Records from a data collection
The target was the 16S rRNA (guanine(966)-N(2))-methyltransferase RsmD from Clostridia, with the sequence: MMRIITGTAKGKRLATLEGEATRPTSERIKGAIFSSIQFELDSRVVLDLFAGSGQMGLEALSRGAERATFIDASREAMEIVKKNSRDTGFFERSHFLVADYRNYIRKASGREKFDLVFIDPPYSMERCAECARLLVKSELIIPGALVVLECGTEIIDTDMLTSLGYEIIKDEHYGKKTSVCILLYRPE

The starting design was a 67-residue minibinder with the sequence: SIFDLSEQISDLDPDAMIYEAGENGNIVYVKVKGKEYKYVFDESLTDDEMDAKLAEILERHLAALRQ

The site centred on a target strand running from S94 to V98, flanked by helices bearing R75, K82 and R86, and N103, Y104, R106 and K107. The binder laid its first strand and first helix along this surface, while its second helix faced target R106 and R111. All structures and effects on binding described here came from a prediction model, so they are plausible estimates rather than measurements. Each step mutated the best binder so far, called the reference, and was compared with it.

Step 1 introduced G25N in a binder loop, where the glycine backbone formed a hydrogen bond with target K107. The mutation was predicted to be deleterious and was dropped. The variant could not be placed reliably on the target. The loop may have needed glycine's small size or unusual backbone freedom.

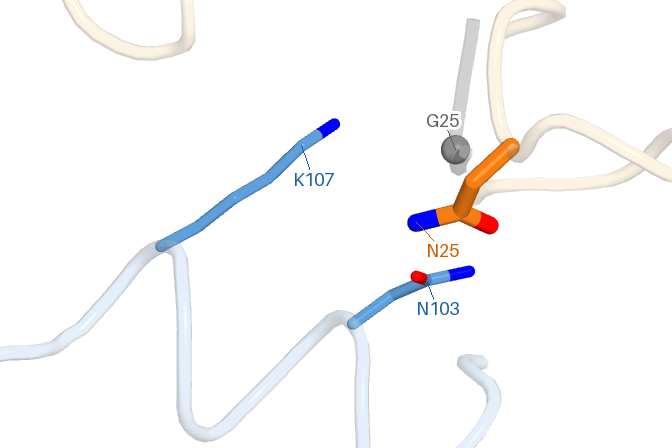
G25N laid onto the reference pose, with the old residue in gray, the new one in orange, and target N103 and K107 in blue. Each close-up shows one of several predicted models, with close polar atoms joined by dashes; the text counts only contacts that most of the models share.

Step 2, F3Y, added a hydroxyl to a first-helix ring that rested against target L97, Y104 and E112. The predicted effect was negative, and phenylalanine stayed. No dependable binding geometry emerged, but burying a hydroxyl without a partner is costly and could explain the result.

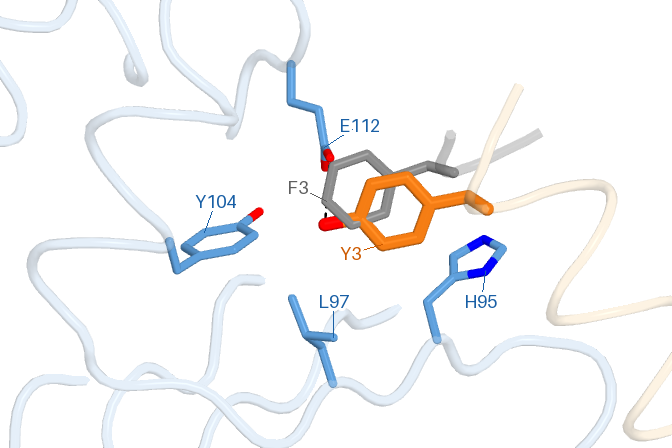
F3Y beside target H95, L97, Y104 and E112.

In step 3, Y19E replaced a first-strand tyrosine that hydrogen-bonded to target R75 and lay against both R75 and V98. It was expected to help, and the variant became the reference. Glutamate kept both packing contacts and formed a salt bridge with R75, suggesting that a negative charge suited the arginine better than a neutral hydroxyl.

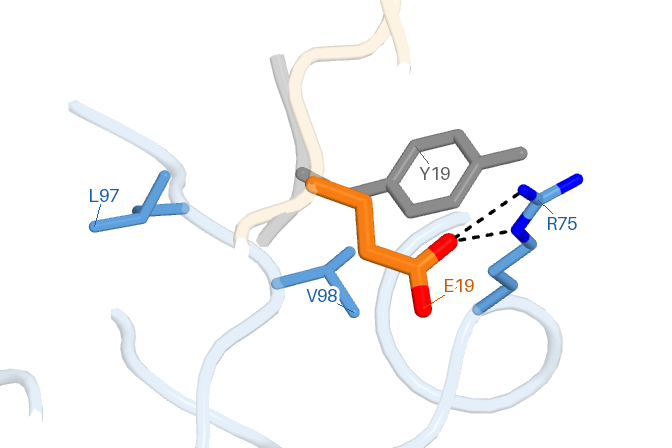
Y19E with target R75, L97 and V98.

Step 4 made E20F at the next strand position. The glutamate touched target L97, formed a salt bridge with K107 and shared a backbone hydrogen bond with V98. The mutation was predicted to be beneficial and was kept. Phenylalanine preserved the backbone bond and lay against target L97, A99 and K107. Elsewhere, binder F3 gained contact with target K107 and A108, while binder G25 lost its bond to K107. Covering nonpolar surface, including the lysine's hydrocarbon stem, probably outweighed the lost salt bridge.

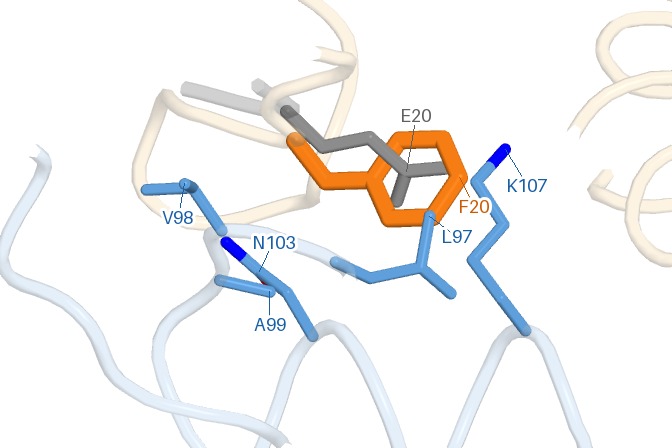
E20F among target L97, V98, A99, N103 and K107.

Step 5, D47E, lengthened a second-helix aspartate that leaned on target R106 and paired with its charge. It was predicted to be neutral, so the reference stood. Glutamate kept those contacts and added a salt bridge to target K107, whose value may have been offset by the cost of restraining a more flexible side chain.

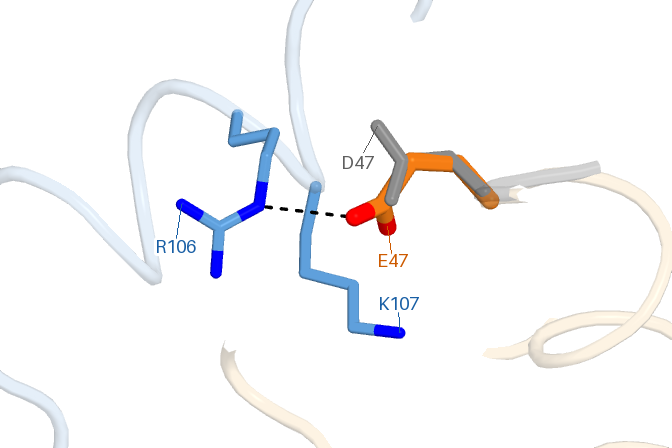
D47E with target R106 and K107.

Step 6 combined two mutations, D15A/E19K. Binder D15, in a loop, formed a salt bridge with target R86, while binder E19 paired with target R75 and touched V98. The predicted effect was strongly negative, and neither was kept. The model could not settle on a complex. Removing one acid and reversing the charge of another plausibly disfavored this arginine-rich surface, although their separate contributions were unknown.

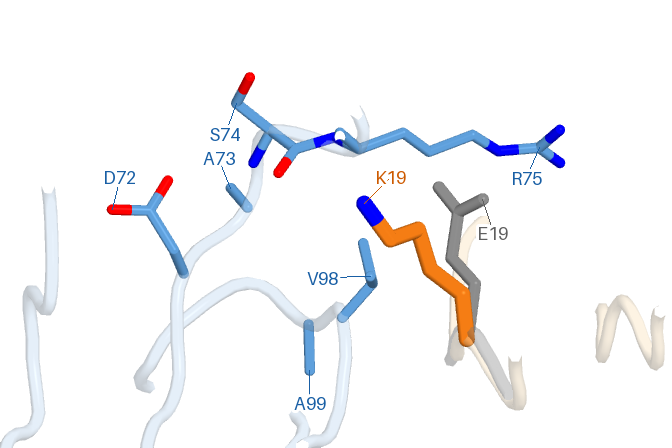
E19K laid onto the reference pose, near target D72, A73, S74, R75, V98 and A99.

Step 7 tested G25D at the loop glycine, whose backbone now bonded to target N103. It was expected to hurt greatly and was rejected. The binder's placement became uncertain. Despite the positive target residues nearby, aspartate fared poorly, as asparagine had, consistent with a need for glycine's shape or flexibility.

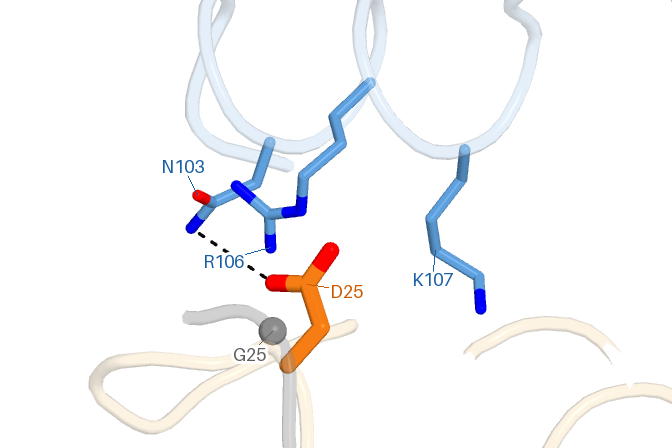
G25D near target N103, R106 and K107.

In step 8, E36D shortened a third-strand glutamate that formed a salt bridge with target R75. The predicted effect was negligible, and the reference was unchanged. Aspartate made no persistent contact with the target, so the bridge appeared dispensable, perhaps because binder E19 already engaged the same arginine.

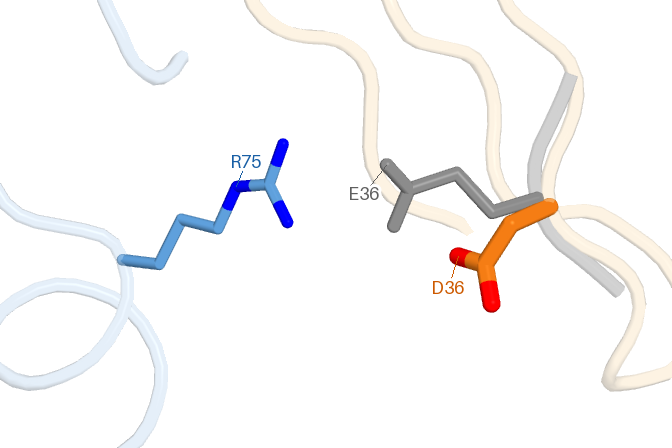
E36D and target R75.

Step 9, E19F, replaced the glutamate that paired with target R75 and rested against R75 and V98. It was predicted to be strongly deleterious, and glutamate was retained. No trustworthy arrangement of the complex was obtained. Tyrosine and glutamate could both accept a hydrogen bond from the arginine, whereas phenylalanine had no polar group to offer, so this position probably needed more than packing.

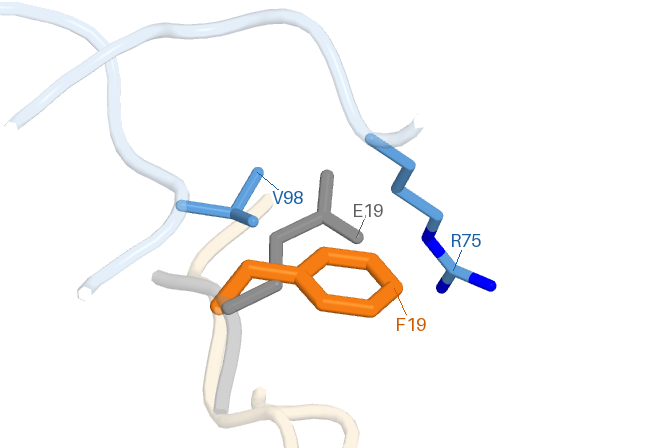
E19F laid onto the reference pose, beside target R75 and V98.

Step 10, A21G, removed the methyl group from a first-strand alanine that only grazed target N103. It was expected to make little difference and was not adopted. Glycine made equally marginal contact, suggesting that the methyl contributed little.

TASK DETAILS - For this exercise, return exactly the lines above from the line with "E20F among target" through the line with "D47E with target R106 and K107.", both included. Do not copy the pictures.

TASK OUTPUT -
E20F among target L97, V98, A99, N103 and K107.

Step 5, D47E, lengthened a second-helix aspartate that leaned on target R106 and paired with its charge. It was predicted to be neutral, so the reference stood. Glutamate kept those contacts and added a salt bridge to target K107, whose value may have been offset by the cost of restraining a more flexible side chain.

D47E with target R106 and K107.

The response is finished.